One common theme that pops up in biographic ghost stories on television is that it is always the mother who first believes their child’s claims of paranormal experiences. In these narratives, dads typically brush off the stories or get angry at the suggestion that there might be something otherworldly happening. It isn’t until the dads experience something personally that they become believers. (Curiously—and I haven’t tabulated any fancy statistics to determine this—there seems to be less reports of moms who think their child may have been abducted by aliens.)
On average, moms spend more time with their children than dads, and since various polls show more women than men believe in ghosts, it stands to reason that a mother would be more attune to her child having a case of the paranormals or ghost pox—which I guess can’t be cured with penicillin or a vaccine (What would a paranormal vaccine even involve, dead ghosts? Ghosts are already dead. It doesn’t make any sense, I mean, come on.).
It doesn’t take long to find a mom on the Internet desperately seeking help for her child who is experiencing something unexplained. It seems fair to ask whether these are some sort of pleas for attention on the part of the mom, or whether the child’s problems might best be dealt with by a psychiatrist or other medical professional, and there’s no doubt this is often the case. But what if sometimes it’s worth taking moms seriously on these matters? Most moms love their children and would go to bat for them for anything. Yet if a child is experiencing something paranormal, they can’t take the child to a hospital to get cured, and coming forward with it publicly would bring on ridicule and questions over the mom’s sanity. It has to be a tough position to be in.

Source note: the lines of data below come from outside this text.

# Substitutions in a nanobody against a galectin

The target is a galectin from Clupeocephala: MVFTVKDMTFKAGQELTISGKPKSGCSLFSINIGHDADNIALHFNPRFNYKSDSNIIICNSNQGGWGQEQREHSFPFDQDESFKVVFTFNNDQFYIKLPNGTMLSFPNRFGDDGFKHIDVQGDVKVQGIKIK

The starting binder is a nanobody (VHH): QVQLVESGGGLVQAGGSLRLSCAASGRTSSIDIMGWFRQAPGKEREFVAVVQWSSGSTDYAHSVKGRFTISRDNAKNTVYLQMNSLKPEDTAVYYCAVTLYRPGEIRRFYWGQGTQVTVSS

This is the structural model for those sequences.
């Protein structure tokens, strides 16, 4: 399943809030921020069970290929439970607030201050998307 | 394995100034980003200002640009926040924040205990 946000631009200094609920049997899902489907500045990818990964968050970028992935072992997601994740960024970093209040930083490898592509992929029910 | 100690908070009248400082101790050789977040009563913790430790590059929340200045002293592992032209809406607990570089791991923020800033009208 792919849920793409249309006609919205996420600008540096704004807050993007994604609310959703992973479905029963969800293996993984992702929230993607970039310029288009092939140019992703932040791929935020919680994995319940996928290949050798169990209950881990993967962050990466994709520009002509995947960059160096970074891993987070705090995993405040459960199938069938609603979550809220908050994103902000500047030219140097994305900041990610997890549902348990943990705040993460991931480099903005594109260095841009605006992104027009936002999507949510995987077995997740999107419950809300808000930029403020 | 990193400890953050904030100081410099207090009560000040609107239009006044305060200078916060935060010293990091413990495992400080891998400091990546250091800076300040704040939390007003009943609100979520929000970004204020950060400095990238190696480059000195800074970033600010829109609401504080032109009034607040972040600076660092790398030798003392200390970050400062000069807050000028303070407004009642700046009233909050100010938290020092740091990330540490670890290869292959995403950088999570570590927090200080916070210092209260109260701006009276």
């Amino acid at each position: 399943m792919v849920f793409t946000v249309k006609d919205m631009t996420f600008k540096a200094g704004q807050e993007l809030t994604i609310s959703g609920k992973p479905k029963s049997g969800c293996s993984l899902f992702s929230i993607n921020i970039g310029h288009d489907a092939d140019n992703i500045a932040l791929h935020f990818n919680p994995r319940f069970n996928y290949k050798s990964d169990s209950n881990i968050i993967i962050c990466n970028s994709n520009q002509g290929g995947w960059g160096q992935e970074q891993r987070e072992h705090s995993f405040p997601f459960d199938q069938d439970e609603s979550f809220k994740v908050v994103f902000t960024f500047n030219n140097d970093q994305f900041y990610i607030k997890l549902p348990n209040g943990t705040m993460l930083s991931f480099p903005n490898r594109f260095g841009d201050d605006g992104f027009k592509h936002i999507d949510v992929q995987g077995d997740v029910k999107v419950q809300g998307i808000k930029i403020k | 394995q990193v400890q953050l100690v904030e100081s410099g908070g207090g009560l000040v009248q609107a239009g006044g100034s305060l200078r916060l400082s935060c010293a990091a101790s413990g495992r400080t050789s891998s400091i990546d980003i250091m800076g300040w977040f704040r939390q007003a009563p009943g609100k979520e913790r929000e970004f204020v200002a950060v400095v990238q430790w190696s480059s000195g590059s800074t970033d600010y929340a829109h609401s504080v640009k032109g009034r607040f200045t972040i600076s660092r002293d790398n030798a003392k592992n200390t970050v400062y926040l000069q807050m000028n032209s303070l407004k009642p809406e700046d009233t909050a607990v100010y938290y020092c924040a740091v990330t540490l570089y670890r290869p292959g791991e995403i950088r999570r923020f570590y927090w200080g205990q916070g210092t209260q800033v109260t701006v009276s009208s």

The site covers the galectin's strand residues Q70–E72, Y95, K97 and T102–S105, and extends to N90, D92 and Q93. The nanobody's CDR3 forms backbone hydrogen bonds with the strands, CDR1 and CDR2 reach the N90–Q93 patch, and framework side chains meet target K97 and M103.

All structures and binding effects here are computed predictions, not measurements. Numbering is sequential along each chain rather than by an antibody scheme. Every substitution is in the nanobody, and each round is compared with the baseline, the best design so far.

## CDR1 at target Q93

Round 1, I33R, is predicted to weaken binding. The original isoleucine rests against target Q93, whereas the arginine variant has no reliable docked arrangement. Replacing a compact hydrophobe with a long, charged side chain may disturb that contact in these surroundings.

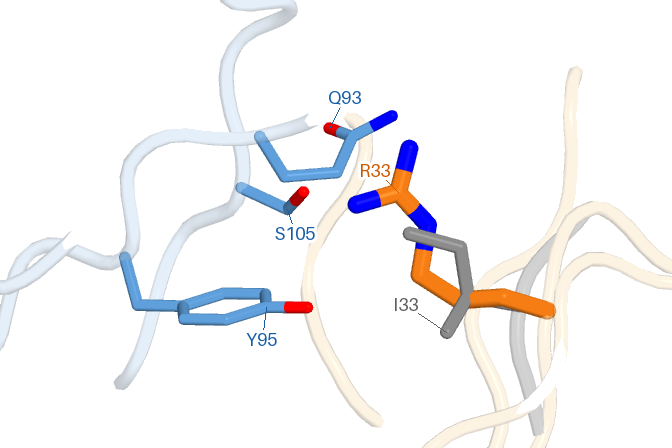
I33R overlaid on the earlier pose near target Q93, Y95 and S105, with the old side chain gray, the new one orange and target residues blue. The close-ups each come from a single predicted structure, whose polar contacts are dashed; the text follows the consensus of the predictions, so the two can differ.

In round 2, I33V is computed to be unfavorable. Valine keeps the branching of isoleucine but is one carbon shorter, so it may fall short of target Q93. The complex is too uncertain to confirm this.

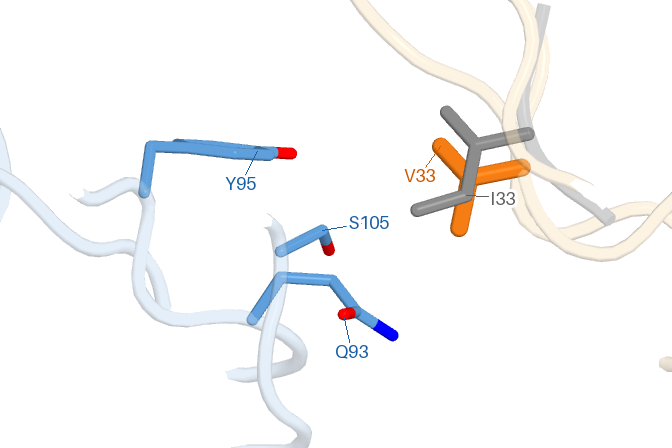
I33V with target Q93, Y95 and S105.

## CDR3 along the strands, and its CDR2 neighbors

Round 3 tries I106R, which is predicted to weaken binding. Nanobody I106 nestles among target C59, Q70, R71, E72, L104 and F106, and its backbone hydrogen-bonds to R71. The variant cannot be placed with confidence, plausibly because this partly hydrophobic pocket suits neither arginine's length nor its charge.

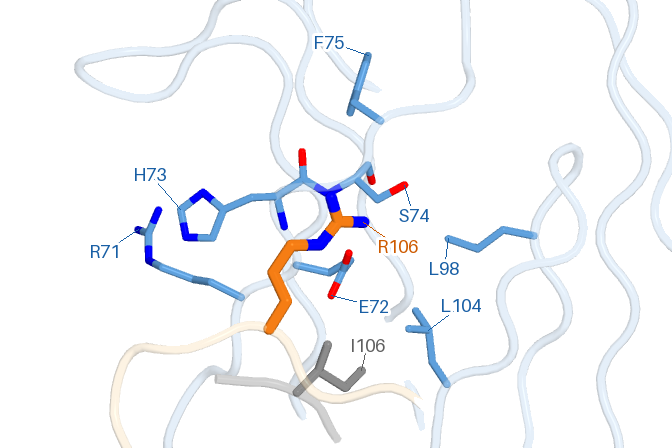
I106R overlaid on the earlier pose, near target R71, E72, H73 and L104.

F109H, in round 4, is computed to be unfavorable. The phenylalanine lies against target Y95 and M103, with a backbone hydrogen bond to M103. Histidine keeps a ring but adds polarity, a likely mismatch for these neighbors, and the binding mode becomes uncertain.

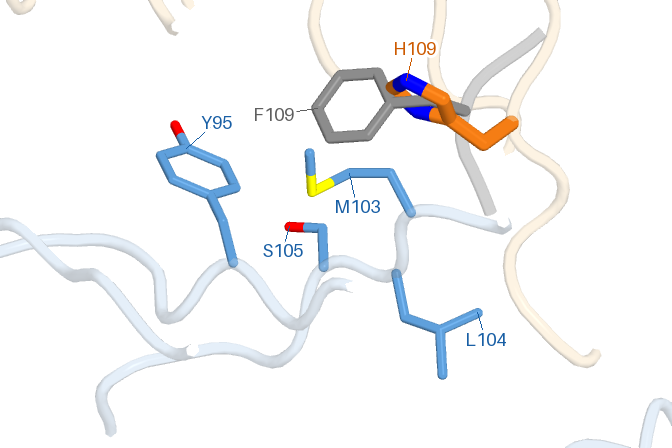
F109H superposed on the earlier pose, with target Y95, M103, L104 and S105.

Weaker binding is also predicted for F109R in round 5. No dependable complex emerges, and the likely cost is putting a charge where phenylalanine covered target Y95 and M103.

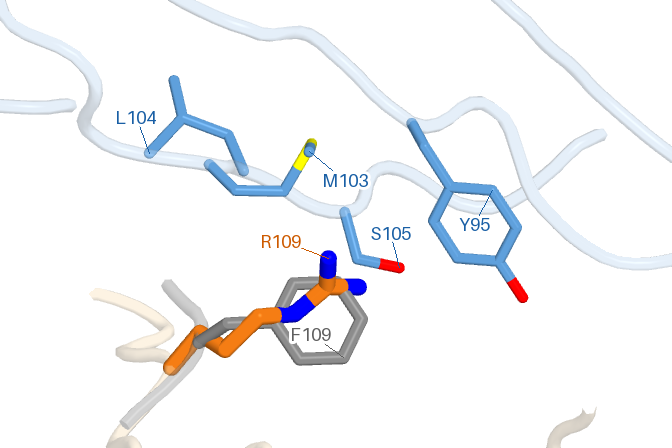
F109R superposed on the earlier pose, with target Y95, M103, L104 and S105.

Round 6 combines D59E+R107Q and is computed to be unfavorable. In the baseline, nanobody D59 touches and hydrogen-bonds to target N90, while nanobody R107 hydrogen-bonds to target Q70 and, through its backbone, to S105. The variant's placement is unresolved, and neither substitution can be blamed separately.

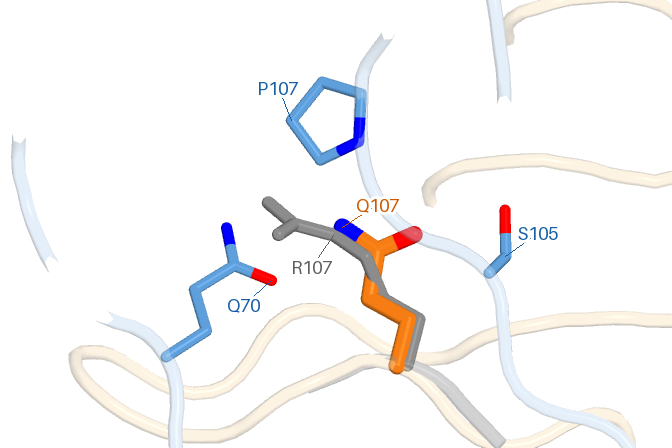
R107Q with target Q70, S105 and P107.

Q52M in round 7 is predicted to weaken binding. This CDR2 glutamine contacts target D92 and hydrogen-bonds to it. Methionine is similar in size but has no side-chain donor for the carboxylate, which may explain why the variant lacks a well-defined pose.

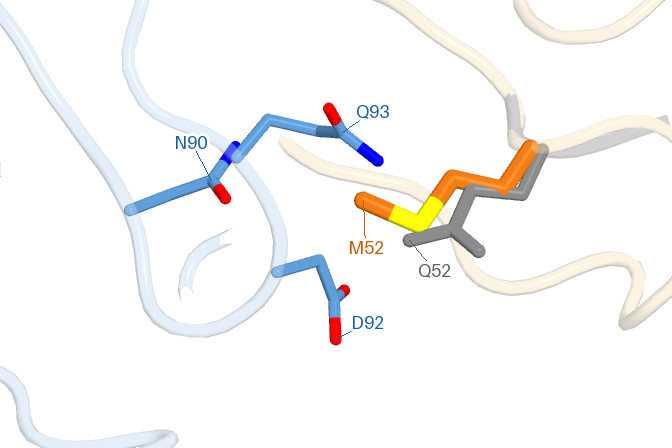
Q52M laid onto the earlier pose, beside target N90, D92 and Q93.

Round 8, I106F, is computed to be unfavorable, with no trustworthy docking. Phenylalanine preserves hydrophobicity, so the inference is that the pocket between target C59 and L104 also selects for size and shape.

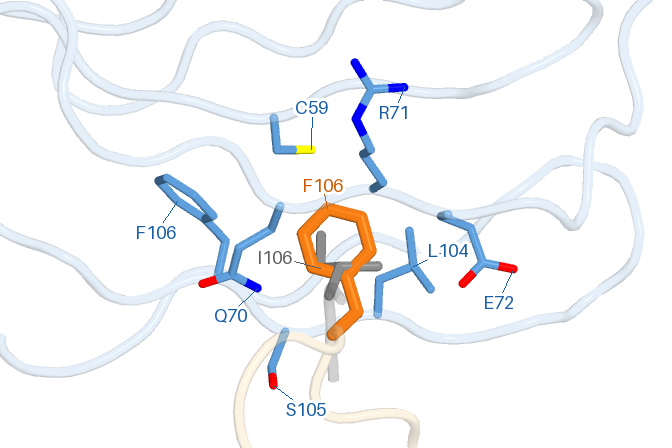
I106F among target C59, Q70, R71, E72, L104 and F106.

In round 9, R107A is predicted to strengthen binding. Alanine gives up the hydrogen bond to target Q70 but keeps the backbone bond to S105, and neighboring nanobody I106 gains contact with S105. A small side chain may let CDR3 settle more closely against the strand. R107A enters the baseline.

More generally, since moms often socialize kids the most, they can greatly influence their children’s beliefs on the paranormal. My mom’s staunch adherence to Catholicism involved a complicated relationship with the paranormal. Séances, Ouija boards, and fortune telling were of the utmost evil, which made them all the more appealing to me. Aliens didn’t exist because God made us special in the universe (I think somewhere deep in her heart she believes the sun revolves around earth). Yet there was a complete openness to the idea that spirits existed, and some might not have passed on. The possibility of demons or evil influences wasn’t discussed, but they were understood to exist.
How might your mom have shaped your interests in the paranormal? What stories did she tell or what beliefs did she pass on to you? Did she believe you if you ever claimed you had a paranormal experience as a child? If you never thought to ask, when you call to wish her a Happy Mother’s Day, ask her if she’s ever seen a ghost or a UFO, or experienced anything unexplained. I’m of the opinion that these are the sorts of fun memories and conversations one should have with their parents.